Role of Tyr201 and Tyr385 in substrate activation by p‐hydroxybenzoate hydroxylase from Pseudomonas fluorescens

Abstract

The crystal structure of the enzyme-substrate complex of p-hydroxybenzoate hydroxylase from Pseudomonas fluorescens shows that the hydroxyl group of 4-hydroxybenzoate interacts with the side chain of Tyr201, which is in close contact with the side chain of Tyr385. The role of this hydrogen bonding network in substrate activation was studied by kinetic and spectral analysis of Tyr-->Phe mutant enzymes. The catalytic properties of the enzymes with Tyr201 or Tyr385 replaced by Phe (Tyr201-->Phe and Tyr385-->Phe) with the physiological substrate are comparable with those of the corresponding mutant proteins of p-hydroxybenzoate hydroxylase from P. aeruginosa [Entsch, B., Palfey, B. A., Ballou, D. P. & Massey, V. (1991) J. Biol.

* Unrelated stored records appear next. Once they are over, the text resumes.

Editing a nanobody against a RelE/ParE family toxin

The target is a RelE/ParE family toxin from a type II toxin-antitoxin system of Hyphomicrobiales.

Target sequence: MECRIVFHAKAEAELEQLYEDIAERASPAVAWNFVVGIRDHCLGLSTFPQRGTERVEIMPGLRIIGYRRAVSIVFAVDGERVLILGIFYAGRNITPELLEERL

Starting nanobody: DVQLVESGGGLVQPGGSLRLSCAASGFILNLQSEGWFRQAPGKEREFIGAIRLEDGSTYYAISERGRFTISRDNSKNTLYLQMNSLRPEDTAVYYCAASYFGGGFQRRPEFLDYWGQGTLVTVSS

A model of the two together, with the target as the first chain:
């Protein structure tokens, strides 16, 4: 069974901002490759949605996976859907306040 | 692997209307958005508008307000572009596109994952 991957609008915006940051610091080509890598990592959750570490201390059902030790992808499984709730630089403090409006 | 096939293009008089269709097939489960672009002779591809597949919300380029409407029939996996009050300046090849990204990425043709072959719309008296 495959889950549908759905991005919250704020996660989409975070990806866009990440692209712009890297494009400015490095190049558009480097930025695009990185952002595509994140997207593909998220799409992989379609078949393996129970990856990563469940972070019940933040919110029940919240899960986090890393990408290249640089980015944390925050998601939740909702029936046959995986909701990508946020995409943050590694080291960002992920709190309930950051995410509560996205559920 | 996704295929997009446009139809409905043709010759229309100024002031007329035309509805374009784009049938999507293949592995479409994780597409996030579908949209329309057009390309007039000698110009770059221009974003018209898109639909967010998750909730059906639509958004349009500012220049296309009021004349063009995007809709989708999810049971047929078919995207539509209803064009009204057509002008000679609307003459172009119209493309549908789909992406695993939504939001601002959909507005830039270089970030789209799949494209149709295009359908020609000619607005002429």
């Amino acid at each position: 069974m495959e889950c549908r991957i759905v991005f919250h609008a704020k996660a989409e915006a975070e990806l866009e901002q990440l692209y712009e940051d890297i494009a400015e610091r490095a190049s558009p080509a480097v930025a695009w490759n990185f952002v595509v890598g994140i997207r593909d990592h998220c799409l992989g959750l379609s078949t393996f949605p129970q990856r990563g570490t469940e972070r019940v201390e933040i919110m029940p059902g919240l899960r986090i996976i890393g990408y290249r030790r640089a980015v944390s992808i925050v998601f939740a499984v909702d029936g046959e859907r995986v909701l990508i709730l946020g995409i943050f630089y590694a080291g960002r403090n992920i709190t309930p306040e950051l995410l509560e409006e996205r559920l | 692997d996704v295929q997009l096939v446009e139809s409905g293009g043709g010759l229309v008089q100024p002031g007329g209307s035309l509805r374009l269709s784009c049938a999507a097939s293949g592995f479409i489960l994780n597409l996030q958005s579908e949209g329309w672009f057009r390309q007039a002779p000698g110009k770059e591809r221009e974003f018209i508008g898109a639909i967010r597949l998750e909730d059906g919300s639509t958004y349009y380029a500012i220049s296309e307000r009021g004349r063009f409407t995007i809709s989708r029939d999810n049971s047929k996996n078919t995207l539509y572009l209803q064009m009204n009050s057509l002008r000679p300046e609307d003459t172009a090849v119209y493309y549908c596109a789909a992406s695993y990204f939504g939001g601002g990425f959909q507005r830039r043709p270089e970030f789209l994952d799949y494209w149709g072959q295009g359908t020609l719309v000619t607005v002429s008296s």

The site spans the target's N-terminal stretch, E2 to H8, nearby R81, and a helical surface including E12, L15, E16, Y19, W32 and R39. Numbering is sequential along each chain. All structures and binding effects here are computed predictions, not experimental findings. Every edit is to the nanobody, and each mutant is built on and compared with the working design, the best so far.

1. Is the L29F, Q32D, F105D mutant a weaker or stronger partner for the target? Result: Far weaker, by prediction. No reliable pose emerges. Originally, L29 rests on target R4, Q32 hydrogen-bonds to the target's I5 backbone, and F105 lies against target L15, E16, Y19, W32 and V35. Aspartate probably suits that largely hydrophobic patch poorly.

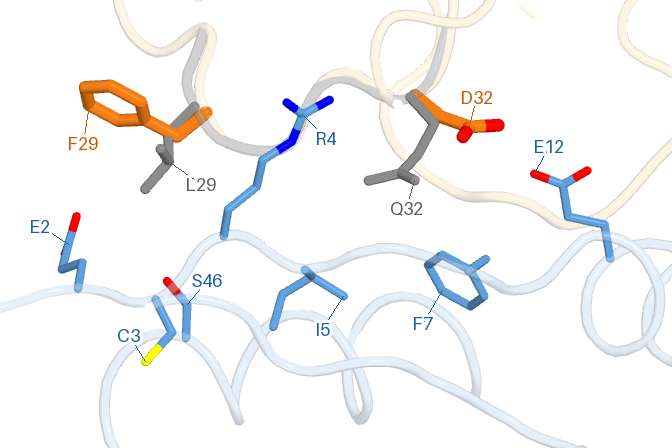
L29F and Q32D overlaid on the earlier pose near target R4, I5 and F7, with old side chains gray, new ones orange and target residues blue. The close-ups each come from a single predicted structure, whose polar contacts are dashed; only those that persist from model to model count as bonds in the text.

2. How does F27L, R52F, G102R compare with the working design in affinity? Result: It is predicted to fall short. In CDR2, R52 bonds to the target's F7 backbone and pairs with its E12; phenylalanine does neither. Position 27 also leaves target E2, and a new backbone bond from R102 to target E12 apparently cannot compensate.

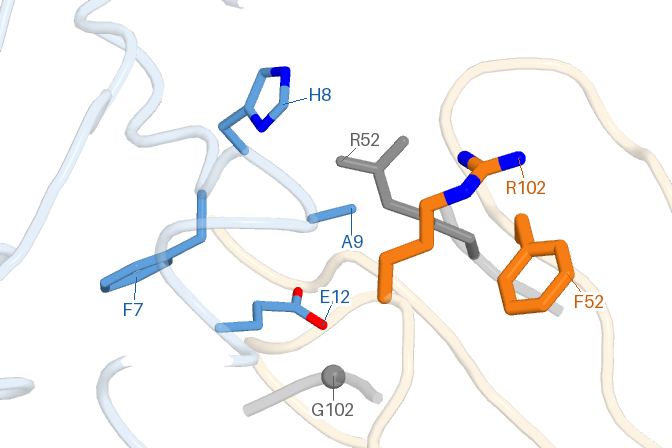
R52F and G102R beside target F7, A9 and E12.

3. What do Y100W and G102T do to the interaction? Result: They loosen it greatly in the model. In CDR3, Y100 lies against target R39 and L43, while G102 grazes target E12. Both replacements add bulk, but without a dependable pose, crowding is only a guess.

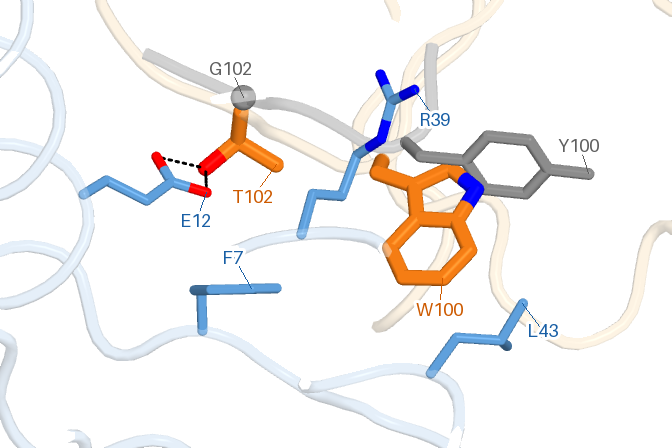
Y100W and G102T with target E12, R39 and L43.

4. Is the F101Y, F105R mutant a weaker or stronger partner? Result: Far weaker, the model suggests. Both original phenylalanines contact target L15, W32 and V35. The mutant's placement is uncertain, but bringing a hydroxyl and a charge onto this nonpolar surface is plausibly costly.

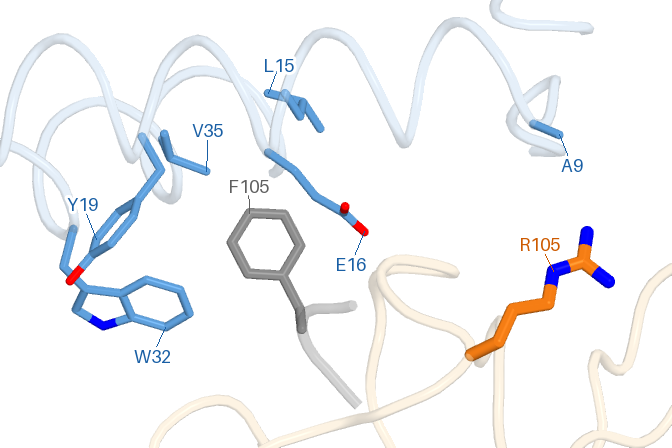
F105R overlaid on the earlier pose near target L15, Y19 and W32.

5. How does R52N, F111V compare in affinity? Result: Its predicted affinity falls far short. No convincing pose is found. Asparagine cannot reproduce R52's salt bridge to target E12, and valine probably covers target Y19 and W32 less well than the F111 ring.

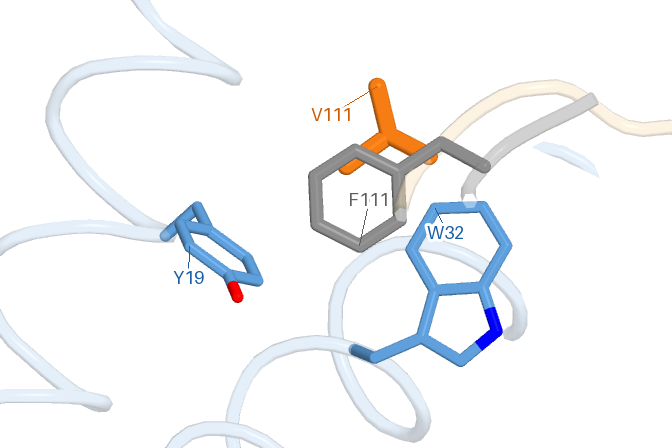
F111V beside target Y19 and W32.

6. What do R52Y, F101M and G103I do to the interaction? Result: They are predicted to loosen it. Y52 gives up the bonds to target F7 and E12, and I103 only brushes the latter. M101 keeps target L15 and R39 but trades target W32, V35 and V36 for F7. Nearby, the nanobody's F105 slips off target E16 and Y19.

Chem. 266, 17341-17349]. Enzyme Tyr201-->Phe has a high Km for NADPH and produces only 5% of 3,4-dihydroxybenzoate/catalytic cycle. Unlike the wild-type enzyme, the Tyr201-->Phe mutant does not stabilize the phenolate form of 4-hydroxybenzoate. With enzyme Tyr385-->Phe, flavin reduction is rate-limiting and the turnover rate is only 2% of wild type. Despite rather efficient hydroxylation, and deviating from the description of the corresponding P. aeruginosa enzyme, mutant Tyr385-->Phe prefers the binding of the phenolic form of 4-hydroxybenzoate. Studies with substrate analogs show that both tyrosines are important for the fine tuning of the effector specificity. Binding of 4-fluorobenzoate differentially stimulates the stabilization of the 4 alpha-hydroperoxyflavin intermediate. Unlike wild type, both Tyr mutants produce 3,4,5-trihydroxybenzoate from 3,4-dihydroxybenzoate. The affinity of enzyme Tyr201-->Phe for the dianionic substrate 2,3,5,6-tetrafluoro-4-hydroxybenzoate is very low, probably because of repulsion of the substrate phenolate in a more nonpolar microenvironment. In contrast to data reported for p-hydroxybenzoate hydroxylase from P. aeruginosa, binding of the inhibitor 4-hydroxycinnamate to wild-type and mutant proteins is not simply described by binary complex formation. A binding model is presented, including secondary binding of the inhibitor. Enzyme Tyr201-->Phe does not stabilize the phenolate form of the inhibitor. In enzyme Tyr385-->Phe, the phenolic pKa of bound 4-hydroxycinnamate is increased with respect to wild type. It is proposed that Tyr385-->Phe is involved in substrate activation by facilitating the deprotonation of Tyr201.